The data: Begin

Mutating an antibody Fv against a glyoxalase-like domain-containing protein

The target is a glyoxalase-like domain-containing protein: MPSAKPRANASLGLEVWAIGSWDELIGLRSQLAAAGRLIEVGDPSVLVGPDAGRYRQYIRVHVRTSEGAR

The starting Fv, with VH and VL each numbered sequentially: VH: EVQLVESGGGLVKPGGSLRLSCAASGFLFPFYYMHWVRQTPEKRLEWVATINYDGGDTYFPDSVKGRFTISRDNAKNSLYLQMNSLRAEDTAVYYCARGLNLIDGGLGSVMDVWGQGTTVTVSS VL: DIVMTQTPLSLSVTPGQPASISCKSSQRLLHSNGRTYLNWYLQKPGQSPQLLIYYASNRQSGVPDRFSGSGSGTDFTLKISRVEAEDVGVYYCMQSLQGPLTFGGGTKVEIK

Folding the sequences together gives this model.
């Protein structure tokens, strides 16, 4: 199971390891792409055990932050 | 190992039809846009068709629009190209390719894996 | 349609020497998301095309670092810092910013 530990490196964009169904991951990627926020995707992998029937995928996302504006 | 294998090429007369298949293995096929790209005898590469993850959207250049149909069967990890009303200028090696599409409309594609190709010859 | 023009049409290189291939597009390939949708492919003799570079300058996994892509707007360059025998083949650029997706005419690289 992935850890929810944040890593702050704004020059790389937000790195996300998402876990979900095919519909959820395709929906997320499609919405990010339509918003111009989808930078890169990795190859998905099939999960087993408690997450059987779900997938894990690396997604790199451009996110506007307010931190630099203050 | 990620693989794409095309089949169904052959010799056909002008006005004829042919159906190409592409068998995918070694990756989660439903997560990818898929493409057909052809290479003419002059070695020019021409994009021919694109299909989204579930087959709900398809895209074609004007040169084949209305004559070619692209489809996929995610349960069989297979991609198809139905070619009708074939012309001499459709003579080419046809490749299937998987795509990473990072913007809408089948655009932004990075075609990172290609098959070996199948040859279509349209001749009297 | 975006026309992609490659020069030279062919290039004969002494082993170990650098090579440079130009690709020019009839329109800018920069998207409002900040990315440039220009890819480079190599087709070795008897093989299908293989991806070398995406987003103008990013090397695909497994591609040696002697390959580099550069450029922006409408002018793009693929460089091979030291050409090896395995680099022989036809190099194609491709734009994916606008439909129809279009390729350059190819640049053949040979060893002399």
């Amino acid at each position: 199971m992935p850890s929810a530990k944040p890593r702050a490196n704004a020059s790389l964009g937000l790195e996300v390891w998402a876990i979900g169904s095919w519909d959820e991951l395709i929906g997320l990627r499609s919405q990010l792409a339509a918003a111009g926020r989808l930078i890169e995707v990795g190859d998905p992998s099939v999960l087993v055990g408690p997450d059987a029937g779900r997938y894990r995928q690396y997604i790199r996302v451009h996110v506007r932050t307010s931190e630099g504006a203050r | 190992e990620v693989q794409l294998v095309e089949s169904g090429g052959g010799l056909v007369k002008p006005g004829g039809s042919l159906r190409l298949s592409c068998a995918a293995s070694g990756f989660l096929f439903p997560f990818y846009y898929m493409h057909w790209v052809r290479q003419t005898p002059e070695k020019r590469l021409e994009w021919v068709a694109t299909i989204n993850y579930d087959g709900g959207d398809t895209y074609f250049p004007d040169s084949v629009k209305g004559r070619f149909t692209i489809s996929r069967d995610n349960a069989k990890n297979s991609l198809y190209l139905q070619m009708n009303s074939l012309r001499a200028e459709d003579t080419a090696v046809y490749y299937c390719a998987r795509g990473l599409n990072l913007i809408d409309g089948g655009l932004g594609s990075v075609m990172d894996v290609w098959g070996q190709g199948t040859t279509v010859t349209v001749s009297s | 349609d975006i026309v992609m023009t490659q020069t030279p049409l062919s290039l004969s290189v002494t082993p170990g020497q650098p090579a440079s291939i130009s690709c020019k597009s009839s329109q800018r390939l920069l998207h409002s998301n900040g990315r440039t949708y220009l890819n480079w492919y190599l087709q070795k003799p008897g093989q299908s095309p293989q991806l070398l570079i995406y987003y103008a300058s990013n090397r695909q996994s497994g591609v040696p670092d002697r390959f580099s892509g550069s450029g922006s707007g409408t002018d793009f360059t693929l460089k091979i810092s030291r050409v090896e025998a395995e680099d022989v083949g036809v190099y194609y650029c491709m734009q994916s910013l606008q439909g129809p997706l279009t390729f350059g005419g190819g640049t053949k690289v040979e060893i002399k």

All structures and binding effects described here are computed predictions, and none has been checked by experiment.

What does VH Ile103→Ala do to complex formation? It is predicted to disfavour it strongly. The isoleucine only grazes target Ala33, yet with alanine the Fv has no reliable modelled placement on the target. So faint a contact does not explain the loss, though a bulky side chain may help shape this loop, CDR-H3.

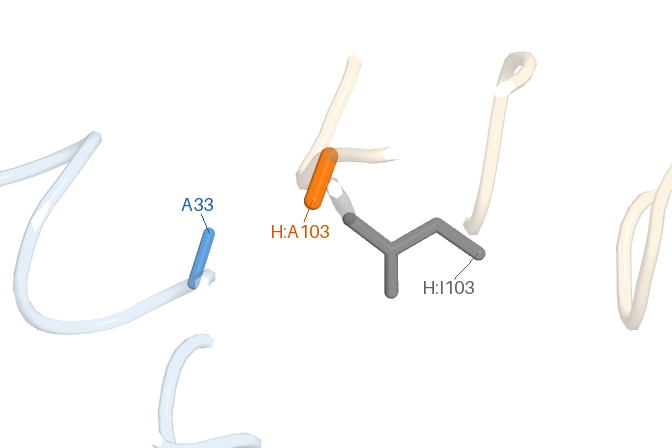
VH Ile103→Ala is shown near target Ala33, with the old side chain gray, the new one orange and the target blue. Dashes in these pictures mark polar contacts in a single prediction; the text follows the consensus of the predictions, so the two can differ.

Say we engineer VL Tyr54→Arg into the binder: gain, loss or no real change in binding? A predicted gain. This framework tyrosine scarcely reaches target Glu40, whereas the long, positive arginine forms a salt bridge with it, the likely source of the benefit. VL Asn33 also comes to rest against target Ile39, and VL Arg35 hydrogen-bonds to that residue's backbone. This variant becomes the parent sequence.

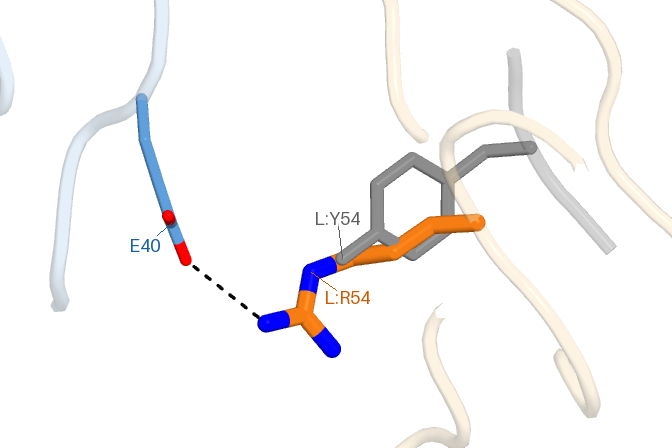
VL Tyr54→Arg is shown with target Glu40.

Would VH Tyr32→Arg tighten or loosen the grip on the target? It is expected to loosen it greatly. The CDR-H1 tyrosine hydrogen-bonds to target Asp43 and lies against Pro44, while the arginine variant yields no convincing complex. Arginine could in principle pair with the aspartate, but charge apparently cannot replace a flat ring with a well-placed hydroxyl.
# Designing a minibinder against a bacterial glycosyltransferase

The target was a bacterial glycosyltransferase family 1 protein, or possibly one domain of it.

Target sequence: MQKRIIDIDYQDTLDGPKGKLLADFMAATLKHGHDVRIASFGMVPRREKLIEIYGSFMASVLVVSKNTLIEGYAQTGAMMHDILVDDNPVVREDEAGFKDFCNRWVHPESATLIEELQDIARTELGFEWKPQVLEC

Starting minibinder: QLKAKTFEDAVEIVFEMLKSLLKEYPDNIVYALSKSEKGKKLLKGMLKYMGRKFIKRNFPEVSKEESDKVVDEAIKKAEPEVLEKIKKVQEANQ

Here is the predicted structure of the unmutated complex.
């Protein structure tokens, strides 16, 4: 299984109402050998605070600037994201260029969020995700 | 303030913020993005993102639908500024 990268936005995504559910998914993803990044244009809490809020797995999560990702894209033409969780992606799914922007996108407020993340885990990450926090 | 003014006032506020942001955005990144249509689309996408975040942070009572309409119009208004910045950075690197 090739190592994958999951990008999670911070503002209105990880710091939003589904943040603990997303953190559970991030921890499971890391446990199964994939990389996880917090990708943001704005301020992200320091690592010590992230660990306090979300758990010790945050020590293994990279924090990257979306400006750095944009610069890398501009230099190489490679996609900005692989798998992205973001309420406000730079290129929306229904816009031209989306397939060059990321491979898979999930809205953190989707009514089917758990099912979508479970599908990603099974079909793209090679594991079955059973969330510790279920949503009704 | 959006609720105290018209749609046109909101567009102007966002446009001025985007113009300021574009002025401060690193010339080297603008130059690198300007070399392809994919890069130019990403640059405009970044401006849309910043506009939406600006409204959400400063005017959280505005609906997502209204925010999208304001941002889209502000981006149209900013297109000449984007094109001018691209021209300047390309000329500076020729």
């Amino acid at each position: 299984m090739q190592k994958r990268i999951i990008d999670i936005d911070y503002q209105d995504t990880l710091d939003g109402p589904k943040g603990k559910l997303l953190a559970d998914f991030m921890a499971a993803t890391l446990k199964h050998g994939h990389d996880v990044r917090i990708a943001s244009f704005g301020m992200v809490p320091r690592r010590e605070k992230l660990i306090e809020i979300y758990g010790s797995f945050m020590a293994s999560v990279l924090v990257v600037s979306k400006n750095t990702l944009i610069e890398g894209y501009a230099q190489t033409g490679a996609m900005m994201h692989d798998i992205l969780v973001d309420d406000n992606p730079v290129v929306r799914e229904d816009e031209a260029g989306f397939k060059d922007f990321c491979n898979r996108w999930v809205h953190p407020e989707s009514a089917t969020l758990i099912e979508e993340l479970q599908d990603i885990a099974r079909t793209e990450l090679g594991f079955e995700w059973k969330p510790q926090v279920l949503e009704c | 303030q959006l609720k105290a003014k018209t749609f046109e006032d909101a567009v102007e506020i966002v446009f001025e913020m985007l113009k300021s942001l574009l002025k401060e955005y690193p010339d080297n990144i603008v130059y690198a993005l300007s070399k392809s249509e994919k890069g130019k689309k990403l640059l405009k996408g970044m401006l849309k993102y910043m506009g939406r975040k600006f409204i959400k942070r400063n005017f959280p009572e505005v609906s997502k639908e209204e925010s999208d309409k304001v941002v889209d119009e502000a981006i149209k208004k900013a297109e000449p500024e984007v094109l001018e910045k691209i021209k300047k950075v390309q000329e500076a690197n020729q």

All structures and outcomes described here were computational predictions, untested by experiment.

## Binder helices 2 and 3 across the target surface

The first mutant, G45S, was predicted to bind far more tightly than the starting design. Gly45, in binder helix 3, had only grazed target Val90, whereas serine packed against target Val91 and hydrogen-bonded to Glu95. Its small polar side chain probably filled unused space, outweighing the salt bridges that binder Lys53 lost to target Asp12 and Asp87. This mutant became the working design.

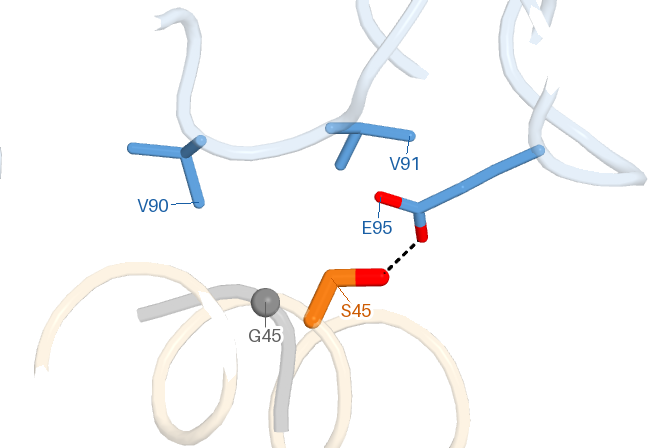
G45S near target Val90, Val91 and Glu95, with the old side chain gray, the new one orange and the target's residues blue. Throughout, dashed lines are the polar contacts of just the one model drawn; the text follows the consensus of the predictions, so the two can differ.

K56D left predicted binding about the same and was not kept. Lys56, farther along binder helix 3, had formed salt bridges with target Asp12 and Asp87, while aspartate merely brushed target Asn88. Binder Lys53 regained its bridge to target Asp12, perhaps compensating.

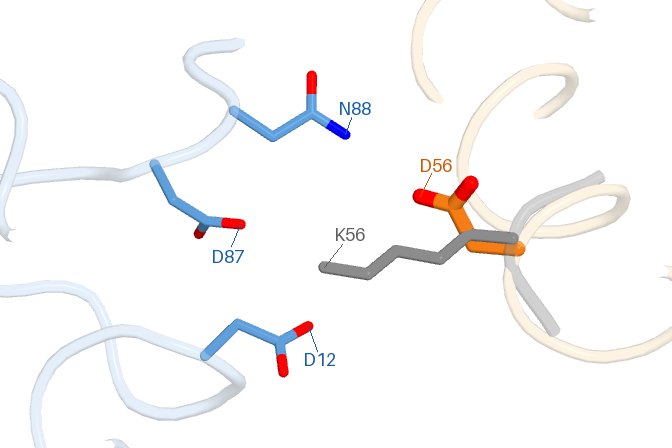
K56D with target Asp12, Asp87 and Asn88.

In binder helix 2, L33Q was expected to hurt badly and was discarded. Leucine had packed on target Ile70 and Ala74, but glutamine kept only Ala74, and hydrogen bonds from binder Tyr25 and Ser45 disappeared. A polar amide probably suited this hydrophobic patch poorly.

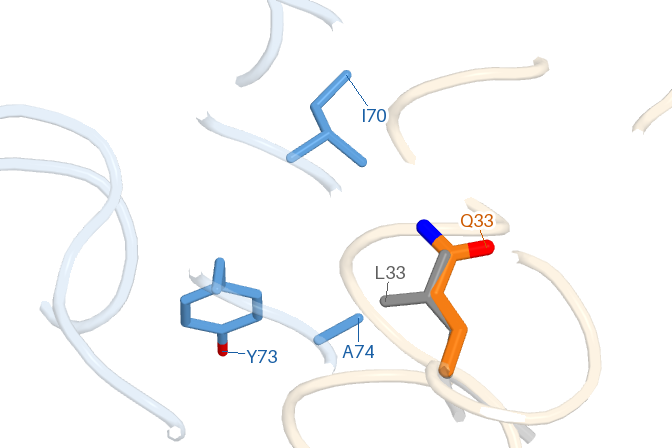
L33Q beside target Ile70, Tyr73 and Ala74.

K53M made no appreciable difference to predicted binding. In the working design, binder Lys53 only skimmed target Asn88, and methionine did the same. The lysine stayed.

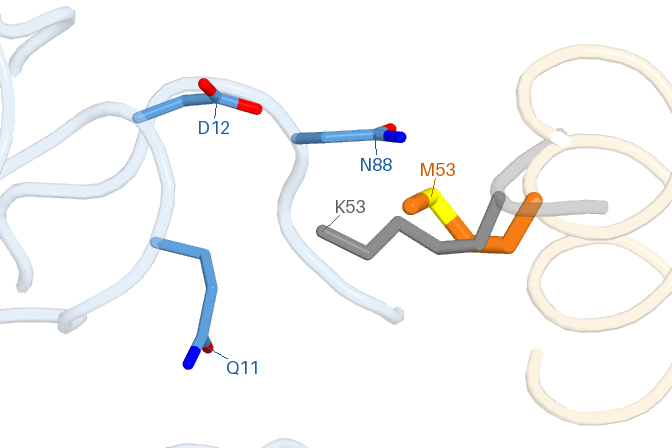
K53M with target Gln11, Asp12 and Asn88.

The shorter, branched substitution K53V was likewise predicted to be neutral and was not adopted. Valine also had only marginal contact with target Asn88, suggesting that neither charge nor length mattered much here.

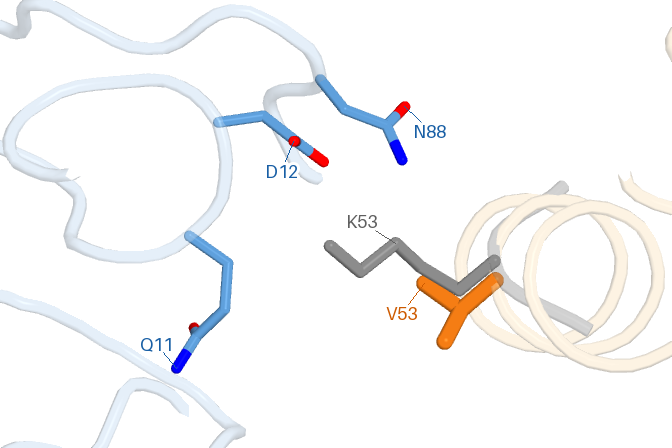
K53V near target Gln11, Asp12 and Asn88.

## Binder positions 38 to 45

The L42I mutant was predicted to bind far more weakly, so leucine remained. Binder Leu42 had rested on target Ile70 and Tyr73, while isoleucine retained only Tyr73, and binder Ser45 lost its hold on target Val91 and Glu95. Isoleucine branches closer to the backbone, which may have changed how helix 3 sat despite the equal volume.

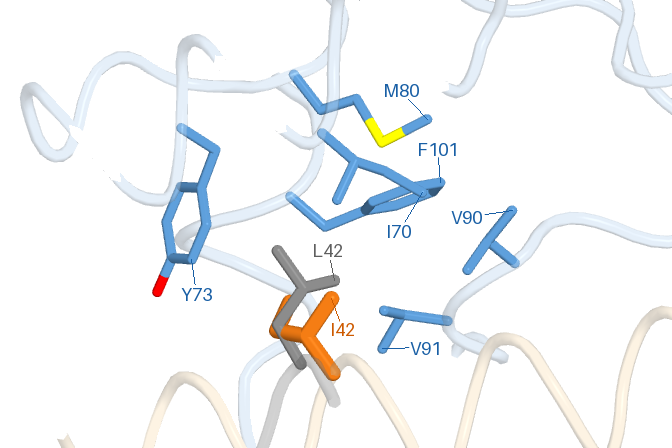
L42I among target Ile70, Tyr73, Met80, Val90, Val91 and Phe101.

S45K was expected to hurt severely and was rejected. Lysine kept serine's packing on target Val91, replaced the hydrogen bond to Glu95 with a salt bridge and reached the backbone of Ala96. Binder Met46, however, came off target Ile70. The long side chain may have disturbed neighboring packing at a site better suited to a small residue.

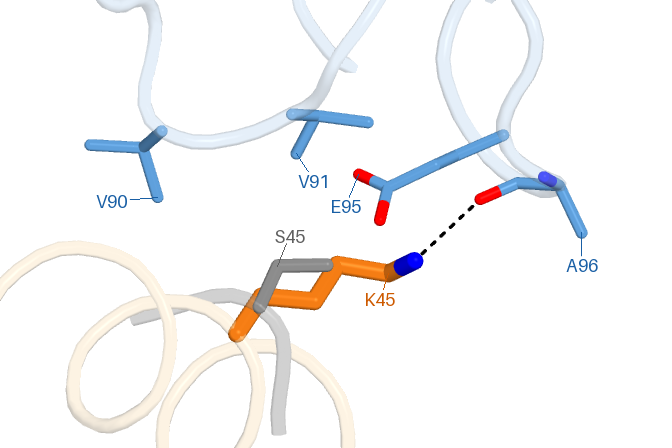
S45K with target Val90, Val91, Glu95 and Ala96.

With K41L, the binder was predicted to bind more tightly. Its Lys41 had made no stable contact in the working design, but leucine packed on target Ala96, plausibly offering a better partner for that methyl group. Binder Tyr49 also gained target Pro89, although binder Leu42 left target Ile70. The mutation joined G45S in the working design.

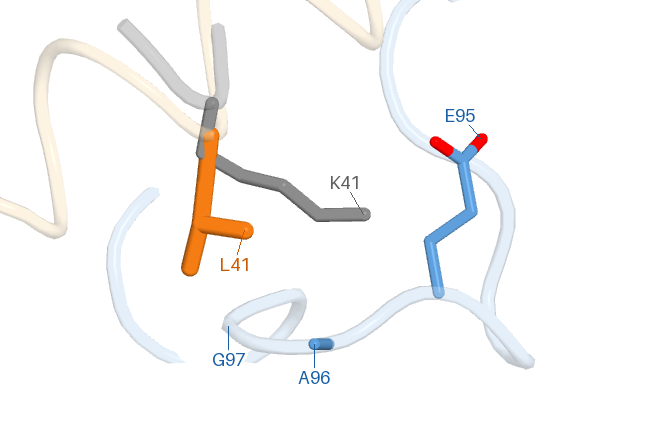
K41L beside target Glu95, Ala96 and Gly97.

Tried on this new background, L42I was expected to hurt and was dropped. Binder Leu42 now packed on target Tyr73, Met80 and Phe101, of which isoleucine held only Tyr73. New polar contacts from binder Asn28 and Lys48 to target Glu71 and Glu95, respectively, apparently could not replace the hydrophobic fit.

The data: End

[What the task asks] Nothing but the lines from the top of the records down to the line with "The target is" belongs in the answer; repeat them exactly.

[Completed task]
Mutating an antibody Fv against a glyoxalase-like domain-containing protein

The target is a glyoxalase-like domain-containing protein: MPSAKPRANASLGLEVWAIGSWDELIGLRSQLAAAGRLIEVGDPSVLVGPDAGRYRQYIRVHVRTSEGAR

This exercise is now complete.